**DESCRIPTION OF THE TASK**
From the first line of the data below through the line holding "Co-folded model of", write out each line exactly as it stands.

**EXERCISE INPUTS**
_ _ _
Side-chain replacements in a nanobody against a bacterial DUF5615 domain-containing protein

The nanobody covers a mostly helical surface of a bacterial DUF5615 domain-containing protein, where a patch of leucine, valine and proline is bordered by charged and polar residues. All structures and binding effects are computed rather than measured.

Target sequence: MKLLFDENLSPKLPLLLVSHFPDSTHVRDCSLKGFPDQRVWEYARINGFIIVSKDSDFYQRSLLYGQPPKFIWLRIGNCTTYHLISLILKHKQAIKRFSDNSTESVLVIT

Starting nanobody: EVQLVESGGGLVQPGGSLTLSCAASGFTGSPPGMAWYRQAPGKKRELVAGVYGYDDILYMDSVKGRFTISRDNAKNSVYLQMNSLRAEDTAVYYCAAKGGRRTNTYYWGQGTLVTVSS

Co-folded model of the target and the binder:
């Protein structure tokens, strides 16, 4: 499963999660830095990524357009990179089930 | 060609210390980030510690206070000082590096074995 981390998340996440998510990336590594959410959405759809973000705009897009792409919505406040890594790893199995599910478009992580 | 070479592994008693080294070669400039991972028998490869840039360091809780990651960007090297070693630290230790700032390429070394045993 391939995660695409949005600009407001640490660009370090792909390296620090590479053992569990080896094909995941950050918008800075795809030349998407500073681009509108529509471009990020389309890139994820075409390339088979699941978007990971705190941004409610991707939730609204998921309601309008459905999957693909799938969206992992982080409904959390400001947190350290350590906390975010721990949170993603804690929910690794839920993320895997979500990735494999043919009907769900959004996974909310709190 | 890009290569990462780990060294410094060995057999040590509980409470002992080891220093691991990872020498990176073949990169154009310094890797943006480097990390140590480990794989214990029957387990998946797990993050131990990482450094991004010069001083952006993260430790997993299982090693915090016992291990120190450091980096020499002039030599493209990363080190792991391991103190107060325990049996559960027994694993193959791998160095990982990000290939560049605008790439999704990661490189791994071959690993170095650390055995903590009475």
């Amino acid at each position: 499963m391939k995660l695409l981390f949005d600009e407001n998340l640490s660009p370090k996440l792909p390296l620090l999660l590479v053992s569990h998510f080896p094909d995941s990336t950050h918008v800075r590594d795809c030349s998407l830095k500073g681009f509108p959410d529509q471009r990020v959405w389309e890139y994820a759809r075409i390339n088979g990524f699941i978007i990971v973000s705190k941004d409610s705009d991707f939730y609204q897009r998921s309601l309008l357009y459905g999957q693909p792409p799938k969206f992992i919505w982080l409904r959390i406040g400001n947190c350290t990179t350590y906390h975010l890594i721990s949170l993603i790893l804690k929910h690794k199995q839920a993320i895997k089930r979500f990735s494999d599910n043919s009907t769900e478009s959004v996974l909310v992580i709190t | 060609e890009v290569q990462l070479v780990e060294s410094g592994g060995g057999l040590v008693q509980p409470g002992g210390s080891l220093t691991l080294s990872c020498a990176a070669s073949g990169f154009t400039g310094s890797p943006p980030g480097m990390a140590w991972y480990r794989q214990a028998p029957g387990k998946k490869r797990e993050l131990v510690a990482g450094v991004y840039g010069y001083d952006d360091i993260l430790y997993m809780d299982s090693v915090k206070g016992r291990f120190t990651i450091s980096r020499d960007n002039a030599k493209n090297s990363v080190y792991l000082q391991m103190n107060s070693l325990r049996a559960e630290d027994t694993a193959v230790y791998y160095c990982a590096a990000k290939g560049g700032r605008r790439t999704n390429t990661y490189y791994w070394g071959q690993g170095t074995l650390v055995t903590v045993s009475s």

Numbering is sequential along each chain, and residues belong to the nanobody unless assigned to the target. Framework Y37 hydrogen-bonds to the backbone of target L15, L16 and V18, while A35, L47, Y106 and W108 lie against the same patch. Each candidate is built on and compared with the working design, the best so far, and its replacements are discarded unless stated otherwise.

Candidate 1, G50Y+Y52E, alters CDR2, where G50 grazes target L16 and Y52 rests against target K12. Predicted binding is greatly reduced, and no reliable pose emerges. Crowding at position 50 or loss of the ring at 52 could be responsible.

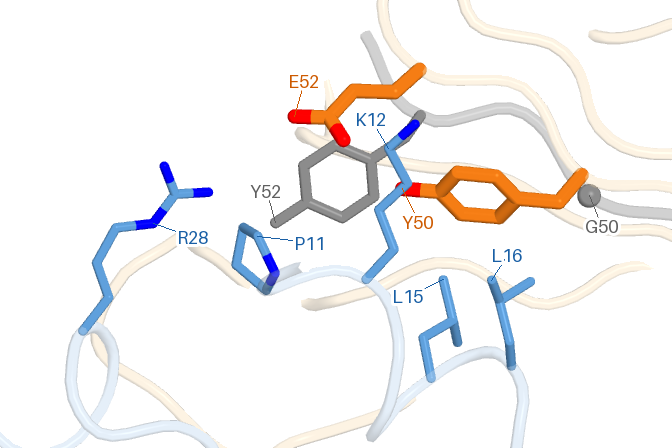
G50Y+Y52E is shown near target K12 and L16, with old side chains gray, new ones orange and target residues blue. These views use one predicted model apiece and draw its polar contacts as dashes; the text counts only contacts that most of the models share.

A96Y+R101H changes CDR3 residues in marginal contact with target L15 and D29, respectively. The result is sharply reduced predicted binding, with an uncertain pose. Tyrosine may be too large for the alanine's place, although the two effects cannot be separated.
_ _ _
**SOLUTION**
Side-chain replacements in a nanobody against a bacterial DUF5615 domain-containing protein

The nanobody covers a mostly helical surface of a bacterial DUF5615 domain-containing protein, where a patch of leucine, valine and proline is bordered by charged and polar residues. All structures and binding effects are computed rather than measured.

Target sequence: MKLLFDENLSPKLPLLLVSHFPDSTHVRDCSLKGFPDQRVWEYARINGFIIVSKDSDFYQRSLLYGQPPKFIWLRIGNCTTYHLISLILKHKQAIKRFSDNSTESVLVIT

Starting nanobody: EVQLVESGGGLVQPGGSLTLSCAASGFTGSPPGMAWYRQAPGKKRELVAGVYGYDDILYMDSVKGRFTISRDNAKNSVYLQMNSLRAEDTAVYYCAAKGGRRTNTYYWGQGTLVTVSS

Co-folded model of the target and the binder:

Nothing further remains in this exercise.